Jeb, just a few feet away, noticed.
“Please, clap,” he urged the woman.
The national media, desperate for something new, pounced on the quote – incorrectly reporting that Bush had implored his entire audience to applaud.
He looked so helpless. And I remember wondering, “Where’s Barbara when he needs her? A few well-chosen words about her family, about public service, about true leadership and she’d have these people standing on their chairs.”
A week or two later, at a too-little, too-late debate in South Carolina, Jeb struck back against Trump’s attacks on the Bush family. His mother, he told Trump “is the strongest woman I know.”
Muttered Trump, “She should be running.”
If only. Imagine Trump up there against Barbara, his mano-a-mano insults no match for her icy indignation, his schtick rendered powerless in the face of a woman who with a flick of her hand would have dismissed him for the fool he is.
“He’s like a comedian or like a showman or something,” she said of Trump during a joint appearance with her son on “CBS This Morning” shortly before Jeb dropped out of the race.
In a subsequent interview with CNN, she noted that Trump “doesn’t give many answers to how he would solve problems. He sort of makes faces and says insulting things. …”
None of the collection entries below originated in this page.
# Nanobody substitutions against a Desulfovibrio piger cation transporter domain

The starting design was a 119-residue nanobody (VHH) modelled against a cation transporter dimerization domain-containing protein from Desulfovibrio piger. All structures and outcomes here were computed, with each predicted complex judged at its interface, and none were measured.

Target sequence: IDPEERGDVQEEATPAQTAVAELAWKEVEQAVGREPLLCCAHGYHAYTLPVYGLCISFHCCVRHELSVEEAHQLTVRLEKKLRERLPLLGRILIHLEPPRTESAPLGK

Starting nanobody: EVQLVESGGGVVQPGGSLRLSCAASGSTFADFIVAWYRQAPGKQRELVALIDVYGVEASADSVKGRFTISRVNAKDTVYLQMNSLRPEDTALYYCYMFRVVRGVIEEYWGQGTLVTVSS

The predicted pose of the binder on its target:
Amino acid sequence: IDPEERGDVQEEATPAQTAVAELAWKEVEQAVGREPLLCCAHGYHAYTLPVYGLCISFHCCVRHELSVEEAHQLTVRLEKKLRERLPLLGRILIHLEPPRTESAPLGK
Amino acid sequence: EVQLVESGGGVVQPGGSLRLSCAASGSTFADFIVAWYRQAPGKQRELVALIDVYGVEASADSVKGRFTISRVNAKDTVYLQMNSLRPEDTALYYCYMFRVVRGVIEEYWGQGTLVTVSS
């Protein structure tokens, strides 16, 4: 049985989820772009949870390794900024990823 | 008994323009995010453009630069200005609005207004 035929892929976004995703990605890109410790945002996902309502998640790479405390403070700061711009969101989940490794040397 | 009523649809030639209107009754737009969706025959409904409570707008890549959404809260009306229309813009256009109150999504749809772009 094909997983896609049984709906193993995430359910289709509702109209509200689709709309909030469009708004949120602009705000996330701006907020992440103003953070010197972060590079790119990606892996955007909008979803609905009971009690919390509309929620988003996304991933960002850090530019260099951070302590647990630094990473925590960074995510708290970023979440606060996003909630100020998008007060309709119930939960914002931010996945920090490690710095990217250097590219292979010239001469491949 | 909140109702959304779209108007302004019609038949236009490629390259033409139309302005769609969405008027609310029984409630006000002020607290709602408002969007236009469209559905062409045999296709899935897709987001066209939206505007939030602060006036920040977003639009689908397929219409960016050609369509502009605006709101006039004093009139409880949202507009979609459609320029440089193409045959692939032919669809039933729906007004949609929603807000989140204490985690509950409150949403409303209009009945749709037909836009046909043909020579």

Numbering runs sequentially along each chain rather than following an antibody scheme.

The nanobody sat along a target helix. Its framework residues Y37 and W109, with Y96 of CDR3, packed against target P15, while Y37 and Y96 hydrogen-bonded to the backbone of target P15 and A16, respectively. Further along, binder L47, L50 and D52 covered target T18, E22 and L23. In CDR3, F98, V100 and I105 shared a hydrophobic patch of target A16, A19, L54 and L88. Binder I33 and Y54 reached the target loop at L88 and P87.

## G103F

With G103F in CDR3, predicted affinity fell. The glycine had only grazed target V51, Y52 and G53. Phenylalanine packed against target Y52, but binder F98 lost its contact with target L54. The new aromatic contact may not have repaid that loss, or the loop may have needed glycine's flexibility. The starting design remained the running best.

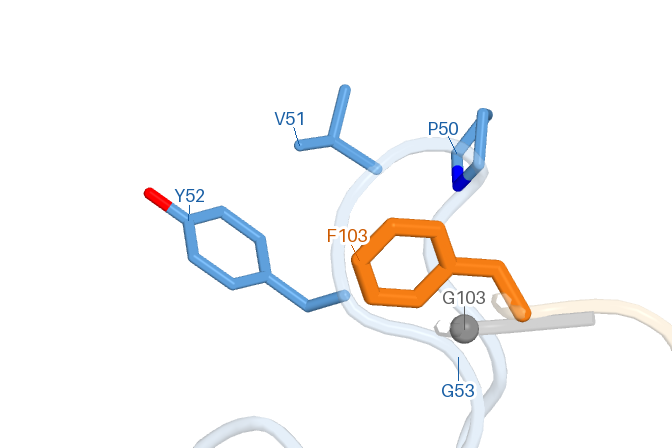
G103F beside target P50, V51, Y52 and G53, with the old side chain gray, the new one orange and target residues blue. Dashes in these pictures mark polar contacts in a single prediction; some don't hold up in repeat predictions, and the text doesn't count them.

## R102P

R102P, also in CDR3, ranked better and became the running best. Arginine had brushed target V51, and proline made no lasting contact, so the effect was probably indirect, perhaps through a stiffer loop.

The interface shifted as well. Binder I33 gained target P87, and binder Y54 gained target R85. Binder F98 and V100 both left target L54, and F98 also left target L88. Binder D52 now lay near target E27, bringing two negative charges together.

How bewildered she appeared by it all.
Long reluctant to see her family slog its way through yet another national campaign, she now seemed so utterly unprepared for this sudden collapse of basic human civility, this wholesale abandonment of the social mores that for so long had underpinned her world.
Try as she might, the woman who never hesitated to speak her mind could neither fathom nor explain this sudden departure of common decency from the rough-and-tumble political arena.
Wednesday morning, in an interview on MSNBC, presidential historian Michael Beschloss addressed the stark contrast between the current political era and those saner times embodied by people like Barbara Bush.
“My guess is that (Trump’s constant vitriol) is not going to be a permanent feature of American politics,” Beschloss predicted. Rather, he said, “the pendulum will swing back to the way it was for most of American history.”
In other words, for all the hand-wringing over the future of the republic, this too shall pass.
As Barbara Bush put it all those years ago, we need only “try again.”